This semester, my 2nd year students and I have agreed to ‘flip the teaching’. In other words, instead of me giving a lecture and then the students working on tasks until our next class, they have all week to watch the video, prepare their materials and then during class we go into more depth about their tasks (individual research, scenario-based learning etc.).
Although the students have only been involved in this project for 2 weeks, it seems to be okay so far. It may be partly due to having students who have had me teach a similar course last year and so are already aware of the expectations. I would like to think that it’s also partly due to the incredible amount of time I spent making the materials in the first place which (I hope) are engaging the students effectively.
Not one to rest on my laurels, though, I’m keen to ensure my students get the most from this ‘flipped teaching’ experience and I want to dig deeper, finding out how they are engaging with the materials.
Robert Talbert (Mathematics Department, Grand Valley State University, Allendale, Michigan) is clearly doing something similar with his 1st year undergraduate calculus class. Like me, he is keeping a blog about what he (and presumably his students) are learning. His latest blog (The biggest lesson from the flipped classroom may not be about math) makes an interesting point about the difficulties his students are having so far. It’s time and task management, not the course content, which seems to be the biggest issue.

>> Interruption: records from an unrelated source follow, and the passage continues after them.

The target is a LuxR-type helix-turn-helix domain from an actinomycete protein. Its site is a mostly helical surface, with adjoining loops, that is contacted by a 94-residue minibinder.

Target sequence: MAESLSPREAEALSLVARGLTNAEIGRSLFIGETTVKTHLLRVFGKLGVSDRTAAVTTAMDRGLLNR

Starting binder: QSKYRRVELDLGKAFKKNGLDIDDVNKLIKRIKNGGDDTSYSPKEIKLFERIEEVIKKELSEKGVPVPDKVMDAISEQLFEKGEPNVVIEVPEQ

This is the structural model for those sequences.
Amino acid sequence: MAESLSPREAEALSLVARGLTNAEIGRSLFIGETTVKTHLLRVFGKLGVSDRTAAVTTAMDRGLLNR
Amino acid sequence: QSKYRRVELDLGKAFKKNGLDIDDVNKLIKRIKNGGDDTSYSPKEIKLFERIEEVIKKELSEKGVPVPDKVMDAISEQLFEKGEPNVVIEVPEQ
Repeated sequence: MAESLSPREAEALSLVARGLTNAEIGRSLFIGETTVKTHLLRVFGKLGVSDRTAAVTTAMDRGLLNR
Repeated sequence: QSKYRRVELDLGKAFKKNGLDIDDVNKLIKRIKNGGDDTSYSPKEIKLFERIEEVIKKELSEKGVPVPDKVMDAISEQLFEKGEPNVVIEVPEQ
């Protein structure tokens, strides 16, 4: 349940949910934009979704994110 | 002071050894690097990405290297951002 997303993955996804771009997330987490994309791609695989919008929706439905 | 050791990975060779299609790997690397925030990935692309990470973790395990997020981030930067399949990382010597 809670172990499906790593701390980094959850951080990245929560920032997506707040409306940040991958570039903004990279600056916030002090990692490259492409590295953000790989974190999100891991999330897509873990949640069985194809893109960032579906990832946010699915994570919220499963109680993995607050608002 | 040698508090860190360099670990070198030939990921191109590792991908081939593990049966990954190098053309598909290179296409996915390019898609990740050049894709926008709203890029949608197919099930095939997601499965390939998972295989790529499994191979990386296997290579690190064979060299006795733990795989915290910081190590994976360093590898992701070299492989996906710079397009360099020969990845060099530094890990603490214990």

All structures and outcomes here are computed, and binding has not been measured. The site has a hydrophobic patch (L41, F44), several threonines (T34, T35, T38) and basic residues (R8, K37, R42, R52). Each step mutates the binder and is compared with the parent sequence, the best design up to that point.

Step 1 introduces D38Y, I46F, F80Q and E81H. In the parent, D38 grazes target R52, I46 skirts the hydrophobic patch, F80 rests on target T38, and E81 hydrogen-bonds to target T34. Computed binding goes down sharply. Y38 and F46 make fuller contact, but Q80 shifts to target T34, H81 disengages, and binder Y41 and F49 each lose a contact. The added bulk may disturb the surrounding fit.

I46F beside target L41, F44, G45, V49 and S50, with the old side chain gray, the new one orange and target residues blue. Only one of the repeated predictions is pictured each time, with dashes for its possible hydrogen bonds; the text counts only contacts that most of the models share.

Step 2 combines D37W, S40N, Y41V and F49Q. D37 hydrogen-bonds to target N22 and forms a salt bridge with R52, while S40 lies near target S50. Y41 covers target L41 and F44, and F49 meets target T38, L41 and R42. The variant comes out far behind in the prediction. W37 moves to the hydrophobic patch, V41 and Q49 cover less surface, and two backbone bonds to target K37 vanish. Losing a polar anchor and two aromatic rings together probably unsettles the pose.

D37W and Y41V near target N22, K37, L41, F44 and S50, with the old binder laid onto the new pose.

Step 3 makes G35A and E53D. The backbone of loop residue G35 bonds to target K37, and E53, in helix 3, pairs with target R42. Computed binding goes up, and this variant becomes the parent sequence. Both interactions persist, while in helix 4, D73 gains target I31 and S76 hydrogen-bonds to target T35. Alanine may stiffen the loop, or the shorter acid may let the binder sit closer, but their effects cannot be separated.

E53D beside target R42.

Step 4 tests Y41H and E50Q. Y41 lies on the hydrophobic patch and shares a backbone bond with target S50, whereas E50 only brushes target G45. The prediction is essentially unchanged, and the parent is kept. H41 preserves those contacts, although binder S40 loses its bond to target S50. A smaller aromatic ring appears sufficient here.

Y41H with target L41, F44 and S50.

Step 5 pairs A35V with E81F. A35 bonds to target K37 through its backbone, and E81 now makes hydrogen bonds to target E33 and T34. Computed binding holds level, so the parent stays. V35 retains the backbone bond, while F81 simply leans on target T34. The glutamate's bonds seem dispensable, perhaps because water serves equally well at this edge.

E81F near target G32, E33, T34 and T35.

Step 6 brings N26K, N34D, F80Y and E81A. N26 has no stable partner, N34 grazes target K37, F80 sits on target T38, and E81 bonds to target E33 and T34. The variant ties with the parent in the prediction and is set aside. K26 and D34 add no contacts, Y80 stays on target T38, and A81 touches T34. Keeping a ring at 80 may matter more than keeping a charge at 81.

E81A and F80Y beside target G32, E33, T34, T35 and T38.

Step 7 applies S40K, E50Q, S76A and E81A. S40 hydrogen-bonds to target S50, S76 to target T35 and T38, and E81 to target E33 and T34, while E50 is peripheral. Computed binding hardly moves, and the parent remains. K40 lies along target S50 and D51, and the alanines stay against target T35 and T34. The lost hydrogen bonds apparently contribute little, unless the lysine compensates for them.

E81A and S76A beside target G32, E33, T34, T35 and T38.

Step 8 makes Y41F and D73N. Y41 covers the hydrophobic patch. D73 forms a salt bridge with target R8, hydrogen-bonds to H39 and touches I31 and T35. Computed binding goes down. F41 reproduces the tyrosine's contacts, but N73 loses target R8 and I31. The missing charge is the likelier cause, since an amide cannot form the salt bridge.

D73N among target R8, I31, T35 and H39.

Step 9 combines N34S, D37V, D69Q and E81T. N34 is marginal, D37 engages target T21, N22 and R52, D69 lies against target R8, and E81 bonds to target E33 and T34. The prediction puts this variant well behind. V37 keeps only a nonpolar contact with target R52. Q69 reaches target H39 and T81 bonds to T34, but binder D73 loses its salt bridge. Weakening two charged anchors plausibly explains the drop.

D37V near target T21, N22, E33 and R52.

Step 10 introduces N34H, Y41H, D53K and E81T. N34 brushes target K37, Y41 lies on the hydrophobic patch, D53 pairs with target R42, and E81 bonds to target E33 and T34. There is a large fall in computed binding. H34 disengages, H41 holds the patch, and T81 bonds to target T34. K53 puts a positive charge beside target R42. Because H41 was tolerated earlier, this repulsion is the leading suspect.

Prof Talbert writes, “The brain is an excellent tool for processing information but a terrible one for storing information. A fair point if my memory is anything to go by. He continues, “In their [the students’] minds, it’s not one project but half a dozen disconnected tasks.” Now this interests me. Do my students see their tasks on our Moodle site as disconnected or interconnected? Does their perception impact the way they complete the tasks? Does it change the way they understand the underlying concepts behind the tasks?
I’ll ask them during my next class (or perhaps they’ll read this blog and answer me here). You never know … Either way, I think a bit of input won’t go amiss.